The Instruction Cycle

The processor doesn’t see loops, if-statements, or functions it just sees binary instructions, one at a time. The instruction cycle is the fundamental loop the CPU follows to process those instructions.


The 3 Main Steps

  1. Fetch
    • The Program Counter (PC) holds the address of the next instruction.
    • The CPU sends that address to memory via the address bus and fetches the instruction into the Instruction Register (IR) via the data bus.
  2. Decode
    • The Control Unit decodes the binary instruction (e.g., ADD? JUMP?).
    • It figures out what needs to happen, like which registers to use or whether memory should be read or written.
  3. Execute
    • The appropriate parts of the CPU are activated:
      • The ALU may perform a calculation.
      • A value may be loaded from memory or stored.
      • The Program Counter is updated to point to the next instruction.

Note - This cycle repeats billions of times per second on a modern CPU.

Example -

Lets say CPU has to execute the following assembly instruction

ADD R1, R2, R3;
  • Fetch: Get the binary version of ADD R1, R2, R3 from memory
  • Decode: Recognize it’s an ADD operation; identify source and destination registers
  • Execute: ALU adds values of R2 and R3; result is stored in R1

Program Counter and Flow Control

The Program Counter usually increases by one instruction each cycle.
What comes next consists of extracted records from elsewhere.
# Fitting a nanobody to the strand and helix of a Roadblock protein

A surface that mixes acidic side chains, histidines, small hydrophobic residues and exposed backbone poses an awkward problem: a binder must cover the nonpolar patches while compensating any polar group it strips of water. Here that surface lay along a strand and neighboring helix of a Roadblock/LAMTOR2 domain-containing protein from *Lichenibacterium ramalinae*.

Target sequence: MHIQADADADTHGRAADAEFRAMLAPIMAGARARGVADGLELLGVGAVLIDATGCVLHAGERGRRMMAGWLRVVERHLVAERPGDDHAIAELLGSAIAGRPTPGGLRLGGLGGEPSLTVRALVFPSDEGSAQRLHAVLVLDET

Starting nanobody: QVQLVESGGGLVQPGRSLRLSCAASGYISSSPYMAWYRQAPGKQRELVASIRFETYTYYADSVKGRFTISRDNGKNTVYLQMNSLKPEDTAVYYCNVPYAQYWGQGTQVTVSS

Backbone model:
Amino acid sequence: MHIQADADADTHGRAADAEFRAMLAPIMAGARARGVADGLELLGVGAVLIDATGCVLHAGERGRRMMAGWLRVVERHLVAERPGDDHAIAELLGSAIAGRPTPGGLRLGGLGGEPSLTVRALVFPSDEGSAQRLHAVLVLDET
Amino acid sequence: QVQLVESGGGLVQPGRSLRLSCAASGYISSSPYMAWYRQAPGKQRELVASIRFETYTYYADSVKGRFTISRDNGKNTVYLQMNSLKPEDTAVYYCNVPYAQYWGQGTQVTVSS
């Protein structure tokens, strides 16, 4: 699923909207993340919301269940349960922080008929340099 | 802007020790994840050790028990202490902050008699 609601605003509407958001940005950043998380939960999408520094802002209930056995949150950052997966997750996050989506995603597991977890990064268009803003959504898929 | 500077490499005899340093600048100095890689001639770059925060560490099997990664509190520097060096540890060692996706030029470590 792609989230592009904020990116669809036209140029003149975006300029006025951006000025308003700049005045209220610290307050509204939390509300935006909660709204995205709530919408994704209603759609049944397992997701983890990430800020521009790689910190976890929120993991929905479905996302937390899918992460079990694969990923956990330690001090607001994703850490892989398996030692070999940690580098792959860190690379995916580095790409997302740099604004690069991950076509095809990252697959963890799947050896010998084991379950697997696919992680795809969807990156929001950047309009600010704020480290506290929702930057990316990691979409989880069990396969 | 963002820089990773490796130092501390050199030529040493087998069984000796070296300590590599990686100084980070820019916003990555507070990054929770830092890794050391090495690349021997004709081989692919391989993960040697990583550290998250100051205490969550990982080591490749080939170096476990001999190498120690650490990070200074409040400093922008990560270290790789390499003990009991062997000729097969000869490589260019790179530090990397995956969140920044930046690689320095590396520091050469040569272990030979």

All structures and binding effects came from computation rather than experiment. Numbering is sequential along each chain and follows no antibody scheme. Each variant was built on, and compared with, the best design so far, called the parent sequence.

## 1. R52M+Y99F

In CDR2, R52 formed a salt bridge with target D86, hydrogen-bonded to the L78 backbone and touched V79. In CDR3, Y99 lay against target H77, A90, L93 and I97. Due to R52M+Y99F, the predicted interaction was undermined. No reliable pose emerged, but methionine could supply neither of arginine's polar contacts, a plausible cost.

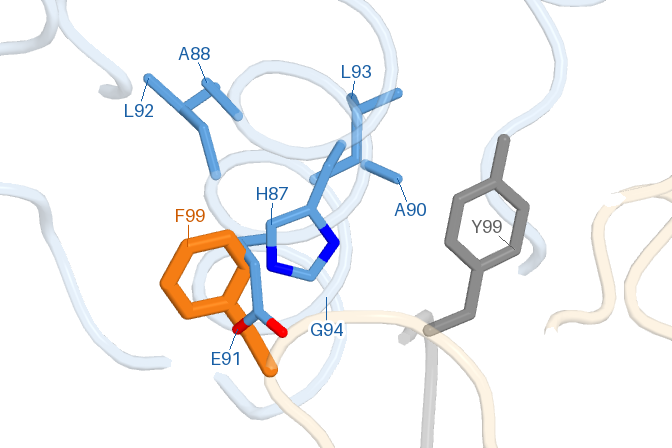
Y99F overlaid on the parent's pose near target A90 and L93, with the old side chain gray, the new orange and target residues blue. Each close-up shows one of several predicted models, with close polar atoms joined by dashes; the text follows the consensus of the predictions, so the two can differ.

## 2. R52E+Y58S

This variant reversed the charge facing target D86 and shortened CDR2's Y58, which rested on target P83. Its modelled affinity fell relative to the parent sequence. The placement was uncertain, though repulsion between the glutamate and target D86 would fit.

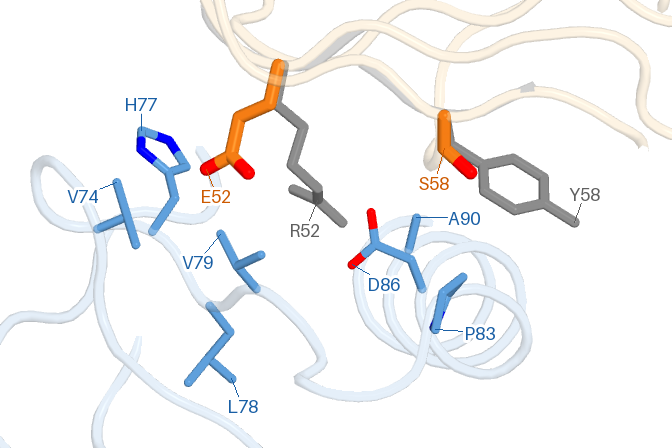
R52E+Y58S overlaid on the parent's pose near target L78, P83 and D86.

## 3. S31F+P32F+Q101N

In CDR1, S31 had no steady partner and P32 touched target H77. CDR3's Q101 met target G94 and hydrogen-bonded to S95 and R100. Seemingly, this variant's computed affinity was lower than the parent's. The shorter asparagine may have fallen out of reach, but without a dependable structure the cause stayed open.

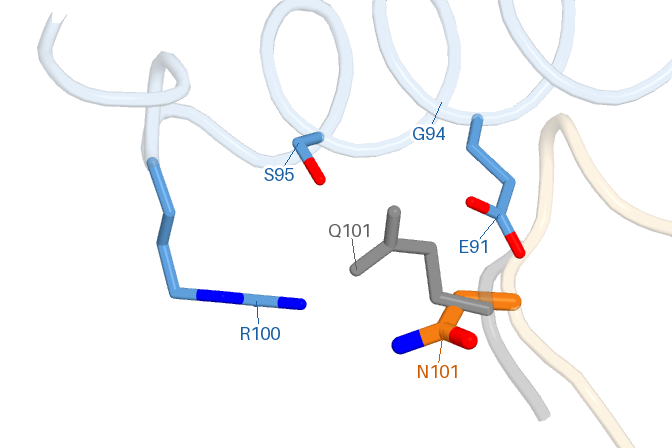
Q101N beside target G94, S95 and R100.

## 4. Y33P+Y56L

But some instructions (like JUMP or CALL) modify it directly, allowing for loops, conditions, and function calls (the foundation of structured programming)


Timing and Clock Cycles

Each stage of the instruction cycle is tied to clock cycles. Simple instructions may take 1–2 cycles, while complex ones (like memory access or multiplication) may take more. Modern CPUs pipeline these stages, overlapping them to improve throughput.